Task → Your answer should be every line below that includes the word "Tryptophan".

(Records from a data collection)
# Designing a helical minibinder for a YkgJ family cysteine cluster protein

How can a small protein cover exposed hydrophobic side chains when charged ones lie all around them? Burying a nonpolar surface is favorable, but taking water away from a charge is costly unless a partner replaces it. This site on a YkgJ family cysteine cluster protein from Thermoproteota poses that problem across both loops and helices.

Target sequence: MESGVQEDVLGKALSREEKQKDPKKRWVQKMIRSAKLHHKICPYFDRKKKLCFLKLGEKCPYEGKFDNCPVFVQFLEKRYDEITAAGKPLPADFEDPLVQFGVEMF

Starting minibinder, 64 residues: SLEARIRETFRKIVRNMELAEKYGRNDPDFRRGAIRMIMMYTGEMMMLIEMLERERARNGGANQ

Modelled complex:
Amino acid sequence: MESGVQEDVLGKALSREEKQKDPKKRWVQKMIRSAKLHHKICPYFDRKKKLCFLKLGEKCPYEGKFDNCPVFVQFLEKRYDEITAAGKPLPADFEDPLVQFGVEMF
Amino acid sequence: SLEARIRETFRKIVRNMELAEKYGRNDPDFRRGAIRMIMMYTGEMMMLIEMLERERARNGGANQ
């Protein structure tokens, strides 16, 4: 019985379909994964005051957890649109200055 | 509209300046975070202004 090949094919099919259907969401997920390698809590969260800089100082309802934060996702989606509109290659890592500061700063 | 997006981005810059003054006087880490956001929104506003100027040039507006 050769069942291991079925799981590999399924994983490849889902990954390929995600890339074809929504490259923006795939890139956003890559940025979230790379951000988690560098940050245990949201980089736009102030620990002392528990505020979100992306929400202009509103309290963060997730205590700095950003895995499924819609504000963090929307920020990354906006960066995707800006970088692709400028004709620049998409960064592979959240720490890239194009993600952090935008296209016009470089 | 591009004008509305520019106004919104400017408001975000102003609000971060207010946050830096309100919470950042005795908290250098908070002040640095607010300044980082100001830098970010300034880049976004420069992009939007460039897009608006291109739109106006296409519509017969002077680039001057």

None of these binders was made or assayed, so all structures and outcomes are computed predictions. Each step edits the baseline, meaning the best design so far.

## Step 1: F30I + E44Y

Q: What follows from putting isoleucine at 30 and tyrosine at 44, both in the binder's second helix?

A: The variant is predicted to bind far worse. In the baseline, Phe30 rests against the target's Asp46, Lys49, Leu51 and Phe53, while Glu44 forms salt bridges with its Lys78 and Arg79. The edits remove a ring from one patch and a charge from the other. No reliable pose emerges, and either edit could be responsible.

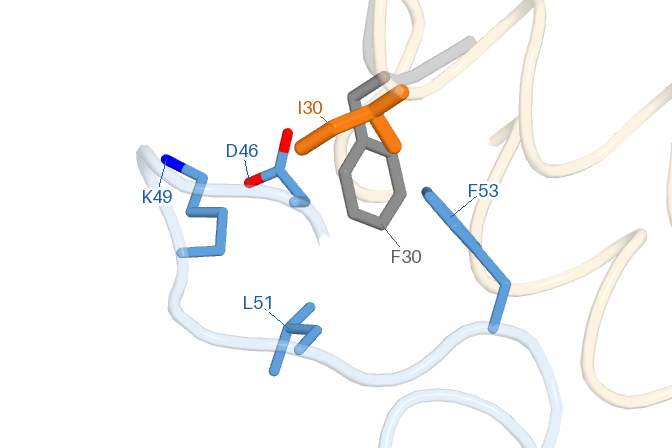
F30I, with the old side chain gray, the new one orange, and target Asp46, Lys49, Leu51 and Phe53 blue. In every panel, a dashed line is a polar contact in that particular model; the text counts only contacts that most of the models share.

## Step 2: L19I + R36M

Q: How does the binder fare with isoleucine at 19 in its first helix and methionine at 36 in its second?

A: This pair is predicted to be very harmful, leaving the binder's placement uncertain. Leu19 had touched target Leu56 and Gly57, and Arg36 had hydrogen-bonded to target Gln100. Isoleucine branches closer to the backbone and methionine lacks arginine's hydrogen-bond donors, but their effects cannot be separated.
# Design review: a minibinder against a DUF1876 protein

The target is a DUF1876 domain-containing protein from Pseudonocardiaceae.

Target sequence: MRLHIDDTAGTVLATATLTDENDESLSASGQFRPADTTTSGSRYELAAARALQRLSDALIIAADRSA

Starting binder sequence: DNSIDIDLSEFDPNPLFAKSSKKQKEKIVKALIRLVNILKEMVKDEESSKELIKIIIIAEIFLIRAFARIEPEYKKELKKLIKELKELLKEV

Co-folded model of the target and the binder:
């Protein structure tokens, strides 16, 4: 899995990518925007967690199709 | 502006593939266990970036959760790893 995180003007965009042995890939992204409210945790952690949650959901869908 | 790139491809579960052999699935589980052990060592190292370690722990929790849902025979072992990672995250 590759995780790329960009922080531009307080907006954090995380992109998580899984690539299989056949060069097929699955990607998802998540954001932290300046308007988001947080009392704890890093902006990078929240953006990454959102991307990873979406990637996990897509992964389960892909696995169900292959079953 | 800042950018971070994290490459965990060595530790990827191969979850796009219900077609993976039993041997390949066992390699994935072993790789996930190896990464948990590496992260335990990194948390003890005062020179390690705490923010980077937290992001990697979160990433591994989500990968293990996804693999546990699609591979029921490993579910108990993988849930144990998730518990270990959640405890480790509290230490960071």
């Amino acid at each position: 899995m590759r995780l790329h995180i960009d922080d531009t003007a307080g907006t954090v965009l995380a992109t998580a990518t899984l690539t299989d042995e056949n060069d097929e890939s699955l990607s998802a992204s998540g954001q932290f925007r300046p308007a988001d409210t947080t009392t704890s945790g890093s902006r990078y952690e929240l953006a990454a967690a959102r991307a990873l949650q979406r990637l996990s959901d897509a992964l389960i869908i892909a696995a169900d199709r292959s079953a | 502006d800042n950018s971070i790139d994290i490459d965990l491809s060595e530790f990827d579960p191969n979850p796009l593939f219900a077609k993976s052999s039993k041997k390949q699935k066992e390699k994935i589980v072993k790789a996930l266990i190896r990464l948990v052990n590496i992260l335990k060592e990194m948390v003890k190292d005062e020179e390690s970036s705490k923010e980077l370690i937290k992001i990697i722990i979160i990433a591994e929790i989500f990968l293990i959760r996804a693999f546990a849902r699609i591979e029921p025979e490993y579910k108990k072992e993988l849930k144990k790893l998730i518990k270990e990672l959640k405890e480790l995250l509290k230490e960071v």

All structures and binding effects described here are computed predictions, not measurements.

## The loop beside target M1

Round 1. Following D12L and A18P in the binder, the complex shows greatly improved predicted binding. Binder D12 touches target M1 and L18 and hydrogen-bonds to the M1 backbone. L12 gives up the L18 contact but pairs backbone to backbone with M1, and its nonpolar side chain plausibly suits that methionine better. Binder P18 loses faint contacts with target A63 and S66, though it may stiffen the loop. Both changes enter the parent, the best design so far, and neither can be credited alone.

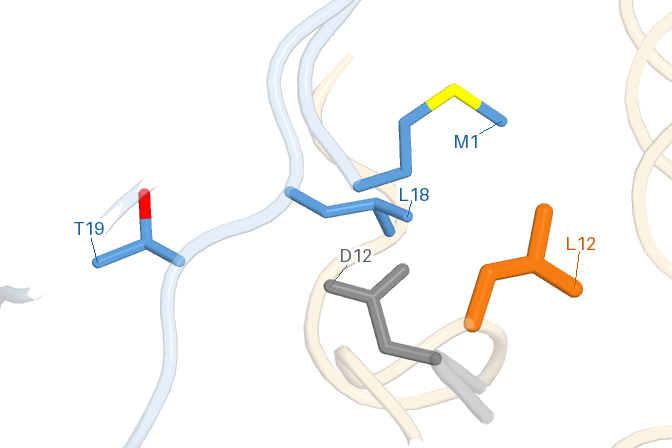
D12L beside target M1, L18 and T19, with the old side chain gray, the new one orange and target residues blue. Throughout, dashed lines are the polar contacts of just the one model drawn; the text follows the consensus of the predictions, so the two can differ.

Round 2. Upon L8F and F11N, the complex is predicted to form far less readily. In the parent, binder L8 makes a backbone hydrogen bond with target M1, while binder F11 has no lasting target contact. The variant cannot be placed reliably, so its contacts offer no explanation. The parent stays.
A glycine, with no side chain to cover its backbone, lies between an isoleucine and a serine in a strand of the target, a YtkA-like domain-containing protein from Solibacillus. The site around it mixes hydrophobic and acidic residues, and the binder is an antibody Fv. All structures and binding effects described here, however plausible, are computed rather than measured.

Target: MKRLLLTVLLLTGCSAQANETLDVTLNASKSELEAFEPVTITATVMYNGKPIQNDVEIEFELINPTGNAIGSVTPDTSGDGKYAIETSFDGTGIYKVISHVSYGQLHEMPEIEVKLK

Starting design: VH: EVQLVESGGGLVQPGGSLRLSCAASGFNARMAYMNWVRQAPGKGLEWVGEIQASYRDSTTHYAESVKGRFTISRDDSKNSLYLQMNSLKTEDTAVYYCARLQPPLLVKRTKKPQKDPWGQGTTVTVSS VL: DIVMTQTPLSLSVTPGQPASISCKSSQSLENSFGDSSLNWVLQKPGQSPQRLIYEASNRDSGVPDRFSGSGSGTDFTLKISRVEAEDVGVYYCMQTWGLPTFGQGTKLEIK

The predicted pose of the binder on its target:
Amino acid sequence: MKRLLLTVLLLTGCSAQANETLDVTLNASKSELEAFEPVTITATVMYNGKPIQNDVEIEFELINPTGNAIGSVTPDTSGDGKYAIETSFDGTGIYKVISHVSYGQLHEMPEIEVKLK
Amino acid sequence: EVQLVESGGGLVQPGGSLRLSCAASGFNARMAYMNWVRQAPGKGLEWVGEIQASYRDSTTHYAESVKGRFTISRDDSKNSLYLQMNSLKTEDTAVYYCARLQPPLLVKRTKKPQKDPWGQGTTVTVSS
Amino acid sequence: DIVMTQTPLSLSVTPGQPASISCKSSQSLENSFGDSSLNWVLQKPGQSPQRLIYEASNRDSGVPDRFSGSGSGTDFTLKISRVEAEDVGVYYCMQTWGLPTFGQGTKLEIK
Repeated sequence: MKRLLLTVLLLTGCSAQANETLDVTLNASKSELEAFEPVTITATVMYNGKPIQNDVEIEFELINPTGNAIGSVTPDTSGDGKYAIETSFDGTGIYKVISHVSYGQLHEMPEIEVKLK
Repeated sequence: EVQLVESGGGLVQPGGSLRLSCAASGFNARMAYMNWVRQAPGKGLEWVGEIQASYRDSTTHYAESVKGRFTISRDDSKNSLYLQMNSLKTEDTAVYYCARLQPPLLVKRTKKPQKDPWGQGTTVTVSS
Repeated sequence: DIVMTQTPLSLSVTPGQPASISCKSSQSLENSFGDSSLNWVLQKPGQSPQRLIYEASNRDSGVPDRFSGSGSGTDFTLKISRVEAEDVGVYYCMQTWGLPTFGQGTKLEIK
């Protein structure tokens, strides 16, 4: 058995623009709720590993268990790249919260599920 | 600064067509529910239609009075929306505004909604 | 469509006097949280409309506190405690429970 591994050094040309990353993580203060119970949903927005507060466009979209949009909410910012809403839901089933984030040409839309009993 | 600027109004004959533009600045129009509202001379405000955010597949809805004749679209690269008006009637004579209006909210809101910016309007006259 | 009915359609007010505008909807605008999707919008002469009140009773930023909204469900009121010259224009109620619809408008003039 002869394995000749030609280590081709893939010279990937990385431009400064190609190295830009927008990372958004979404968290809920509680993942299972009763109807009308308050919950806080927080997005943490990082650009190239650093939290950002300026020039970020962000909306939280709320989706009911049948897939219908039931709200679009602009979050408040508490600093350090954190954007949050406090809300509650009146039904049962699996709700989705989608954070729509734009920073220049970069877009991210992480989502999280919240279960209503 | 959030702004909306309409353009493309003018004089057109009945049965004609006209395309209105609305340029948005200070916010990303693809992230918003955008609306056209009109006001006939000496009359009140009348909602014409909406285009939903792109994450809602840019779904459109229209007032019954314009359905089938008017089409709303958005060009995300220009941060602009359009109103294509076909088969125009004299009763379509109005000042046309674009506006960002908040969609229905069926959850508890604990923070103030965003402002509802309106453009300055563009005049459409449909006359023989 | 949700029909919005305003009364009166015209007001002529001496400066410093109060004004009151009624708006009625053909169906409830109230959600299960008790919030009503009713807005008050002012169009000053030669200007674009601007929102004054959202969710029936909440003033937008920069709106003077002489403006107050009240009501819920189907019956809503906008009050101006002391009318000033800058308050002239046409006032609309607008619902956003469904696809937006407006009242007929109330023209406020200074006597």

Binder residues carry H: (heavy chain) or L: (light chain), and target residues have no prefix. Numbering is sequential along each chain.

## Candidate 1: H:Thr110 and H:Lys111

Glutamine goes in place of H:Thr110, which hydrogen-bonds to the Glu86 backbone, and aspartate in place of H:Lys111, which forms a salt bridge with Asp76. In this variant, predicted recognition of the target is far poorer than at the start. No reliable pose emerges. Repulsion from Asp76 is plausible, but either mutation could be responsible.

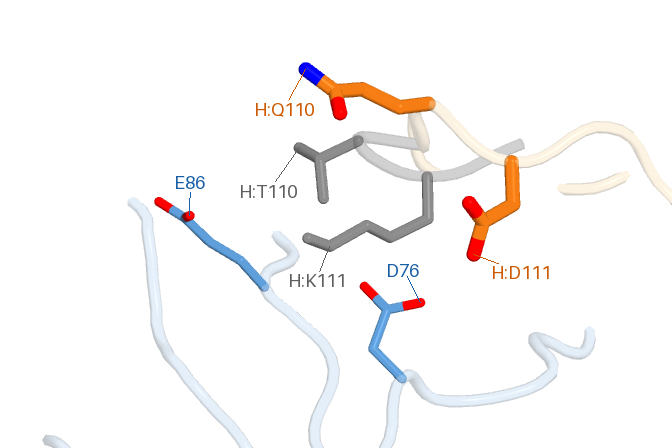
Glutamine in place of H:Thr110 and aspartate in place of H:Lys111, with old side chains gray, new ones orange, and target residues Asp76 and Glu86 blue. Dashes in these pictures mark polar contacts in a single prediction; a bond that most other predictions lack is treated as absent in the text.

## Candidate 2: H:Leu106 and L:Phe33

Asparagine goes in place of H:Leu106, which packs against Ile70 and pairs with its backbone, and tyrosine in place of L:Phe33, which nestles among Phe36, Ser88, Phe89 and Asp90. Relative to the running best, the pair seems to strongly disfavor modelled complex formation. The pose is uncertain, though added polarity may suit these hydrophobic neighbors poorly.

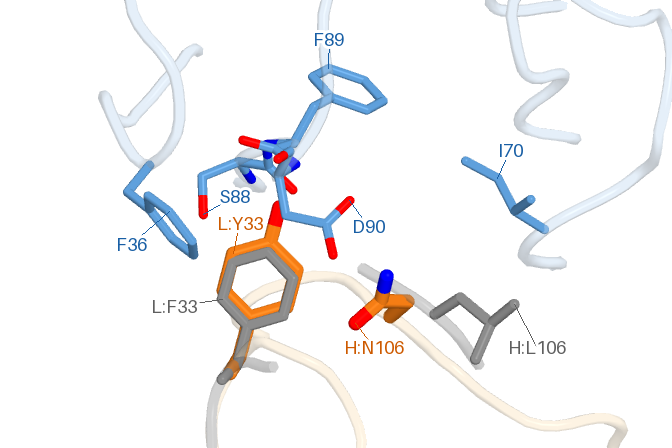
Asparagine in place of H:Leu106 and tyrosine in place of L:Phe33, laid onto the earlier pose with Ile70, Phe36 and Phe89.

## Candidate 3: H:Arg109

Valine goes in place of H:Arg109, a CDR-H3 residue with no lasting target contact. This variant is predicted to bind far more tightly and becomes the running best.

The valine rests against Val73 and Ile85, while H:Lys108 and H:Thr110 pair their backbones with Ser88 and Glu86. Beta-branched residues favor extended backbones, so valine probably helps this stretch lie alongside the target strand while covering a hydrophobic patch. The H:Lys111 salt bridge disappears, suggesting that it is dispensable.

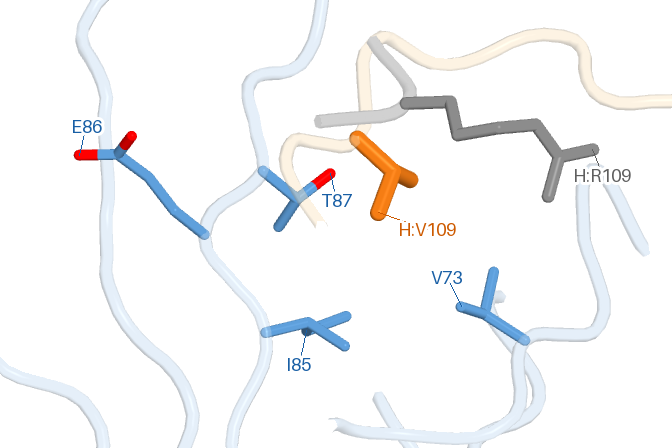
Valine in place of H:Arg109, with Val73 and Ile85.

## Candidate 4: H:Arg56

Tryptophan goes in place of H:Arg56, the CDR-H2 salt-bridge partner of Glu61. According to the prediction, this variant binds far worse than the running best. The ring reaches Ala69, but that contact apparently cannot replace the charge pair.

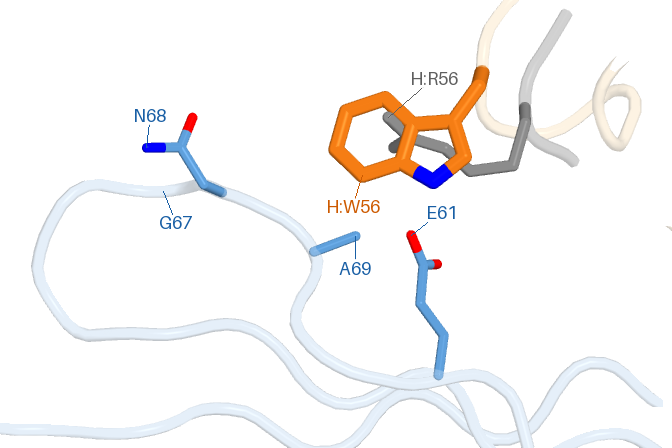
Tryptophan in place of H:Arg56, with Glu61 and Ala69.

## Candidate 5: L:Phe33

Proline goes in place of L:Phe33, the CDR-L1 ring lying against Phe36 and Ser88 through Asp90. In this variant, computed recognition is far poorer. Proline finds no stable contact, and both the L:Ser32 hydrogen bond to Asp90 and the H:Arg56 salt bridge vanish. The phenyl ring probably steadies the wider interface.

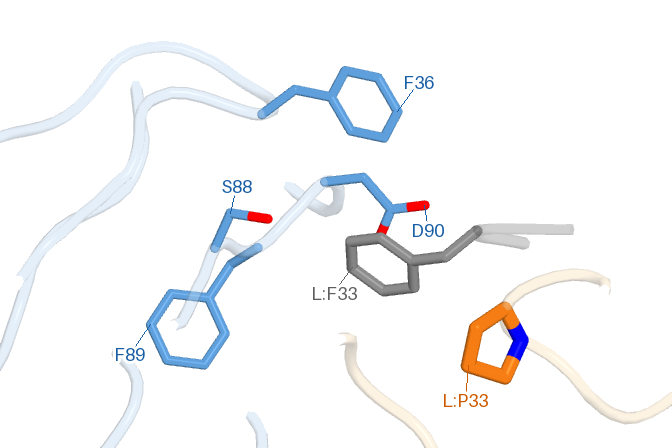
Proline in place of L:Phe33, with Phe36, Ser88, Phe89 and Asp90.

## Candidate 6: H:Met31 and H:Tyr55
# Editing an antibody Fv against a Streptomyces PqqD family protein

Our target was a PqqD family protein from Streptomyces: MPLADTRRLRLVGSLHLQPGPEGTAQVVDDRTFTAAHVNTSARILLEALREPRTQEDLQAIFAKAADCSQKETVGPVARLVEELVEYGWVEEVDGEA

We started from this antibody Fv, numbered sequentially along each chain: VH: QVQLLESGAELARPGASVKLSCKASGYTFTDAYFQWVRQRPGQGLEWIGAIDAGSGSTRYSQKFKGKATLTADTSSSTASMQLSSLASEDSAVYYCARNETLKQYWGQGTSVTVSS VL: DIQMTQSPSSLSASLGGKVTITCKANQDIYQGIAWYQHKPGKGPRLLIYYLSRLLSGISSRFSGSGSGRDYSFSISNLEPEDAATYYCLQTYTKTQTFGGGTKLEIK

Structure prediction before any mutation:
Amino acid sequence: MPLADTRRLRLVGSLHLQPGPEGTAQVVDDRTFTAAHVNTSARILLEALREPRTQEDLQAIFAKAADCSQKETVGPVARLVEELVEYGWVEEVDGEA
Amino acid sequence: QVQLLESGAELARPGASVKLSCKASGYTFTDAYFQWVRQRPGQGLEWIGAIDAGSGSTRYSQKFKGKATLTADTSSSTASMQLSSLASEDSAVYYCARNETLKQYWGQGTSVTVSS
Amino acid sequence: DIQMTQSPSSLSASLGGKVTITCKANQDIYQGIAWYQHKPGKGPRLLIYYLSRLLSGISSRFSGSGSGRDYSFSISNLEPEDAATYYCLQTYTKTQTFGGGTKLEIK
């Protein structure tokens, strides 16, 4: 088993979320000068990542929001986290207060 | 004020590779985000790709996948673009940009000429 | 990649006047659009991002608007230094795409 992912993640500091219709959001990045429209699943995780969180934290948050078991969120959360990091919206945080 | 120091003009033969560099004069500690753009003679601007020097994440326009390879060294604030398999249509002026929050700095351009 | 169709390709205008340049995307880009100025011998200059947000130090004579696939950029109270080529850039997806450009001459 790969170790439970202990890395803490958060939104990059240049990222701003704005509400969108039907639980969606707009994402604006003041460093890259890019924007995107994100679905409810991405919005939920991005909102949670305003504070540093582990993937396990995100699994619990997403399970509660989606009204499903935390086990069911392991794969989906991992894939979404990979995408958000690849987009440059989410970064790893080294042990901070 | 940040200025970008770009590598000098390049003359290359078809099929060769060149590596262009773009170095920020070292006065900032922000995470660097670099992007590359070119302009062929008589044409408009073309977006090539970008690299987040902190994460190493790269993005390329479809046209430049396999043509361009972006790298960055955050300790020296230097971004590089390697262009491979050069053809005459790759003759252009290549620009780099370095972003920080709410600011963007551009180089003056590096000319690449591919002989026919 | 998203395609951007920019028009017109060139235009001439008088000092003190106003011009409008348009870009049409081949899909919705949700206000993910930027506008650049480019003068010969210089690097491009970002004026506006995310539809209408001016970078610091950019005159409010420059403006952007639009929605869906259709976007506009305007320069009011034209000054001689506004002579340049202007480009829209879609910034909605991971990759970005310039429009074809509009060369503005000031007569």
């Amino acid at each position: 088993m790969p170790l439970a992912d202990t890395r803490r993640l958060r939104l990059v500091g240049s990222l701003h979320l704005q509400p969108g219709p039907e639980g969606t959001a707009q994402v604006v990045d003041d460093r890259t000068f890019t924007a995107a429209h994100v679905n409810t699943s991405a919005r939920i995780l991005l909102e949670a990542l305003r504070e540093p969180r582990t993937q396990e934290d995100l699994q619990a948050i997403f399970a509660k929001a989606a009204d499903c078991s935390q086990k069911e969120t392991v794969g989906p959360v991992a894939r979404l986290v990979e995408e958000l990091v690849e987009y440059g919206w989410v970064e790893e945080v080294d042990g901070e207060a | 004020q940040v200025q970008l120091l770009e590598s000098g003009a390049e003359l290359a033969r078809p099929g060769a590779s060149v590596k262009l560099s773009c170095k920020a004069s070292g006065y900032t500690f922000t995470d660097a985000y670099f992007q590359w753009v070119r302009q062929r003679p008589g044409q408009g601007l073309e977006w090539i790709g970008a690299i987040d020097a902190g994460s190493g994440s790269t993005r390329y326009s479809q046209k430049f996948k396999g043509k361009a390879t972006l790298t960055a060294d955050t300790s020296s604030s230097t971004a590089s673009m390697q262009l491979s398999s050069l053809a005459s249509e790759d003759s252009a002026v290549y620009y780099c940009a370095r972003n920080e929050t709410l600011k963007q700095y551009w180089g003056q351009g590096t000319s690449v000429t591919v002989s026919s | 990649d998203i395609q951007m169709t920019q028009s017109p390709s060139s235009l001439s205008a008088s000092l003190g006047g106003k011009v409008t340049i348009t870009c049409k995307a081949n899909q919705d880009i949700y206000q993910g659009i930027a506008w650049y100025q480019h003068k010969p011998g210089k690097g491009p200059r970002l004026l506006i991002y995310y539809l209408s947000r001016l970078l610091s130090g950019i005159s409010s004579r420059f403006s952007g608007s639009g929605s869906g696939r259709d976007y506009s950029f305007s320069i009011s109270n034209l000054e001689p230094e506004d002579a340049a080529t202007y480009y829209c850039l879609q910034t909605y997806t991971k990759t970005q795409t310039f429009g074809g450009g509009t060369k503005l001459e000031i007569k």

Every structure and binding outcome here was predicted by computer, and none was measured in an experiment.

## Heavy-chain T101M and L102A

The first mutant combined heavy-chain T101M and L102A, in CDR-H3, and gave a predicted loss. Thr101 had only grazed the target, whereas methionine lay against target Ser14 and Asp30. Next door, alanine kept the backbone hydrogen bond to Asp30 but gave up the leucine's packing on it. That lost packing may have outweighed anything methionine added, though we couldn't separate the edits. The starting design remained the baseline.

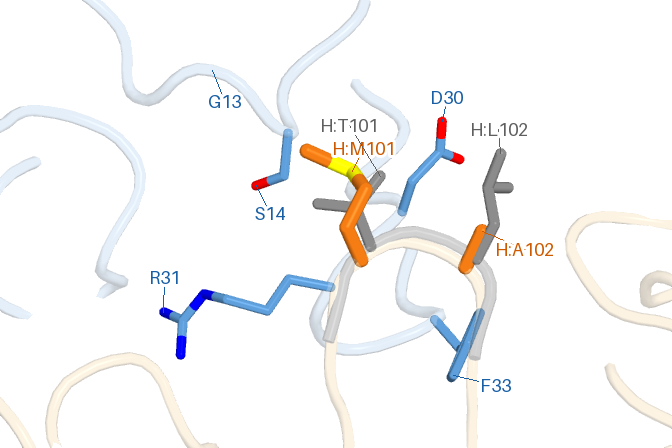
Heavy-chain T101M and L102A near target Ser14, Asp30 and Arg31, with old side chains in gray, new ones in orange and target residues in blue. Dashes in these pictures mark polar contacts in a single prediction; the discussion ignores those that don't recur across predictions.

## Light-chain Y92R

Output below →
Tryptophan goes in place of H:Arg56, the CDR-H2 salt-bridge partner of Glu61. According to the prediction, this variant binds far worse than the running best. The ring reaches Ala69, but that contact apparently cannot replace the charge pair.
Tryptophan in place of H:Arg56, with Glu61 and Ala69.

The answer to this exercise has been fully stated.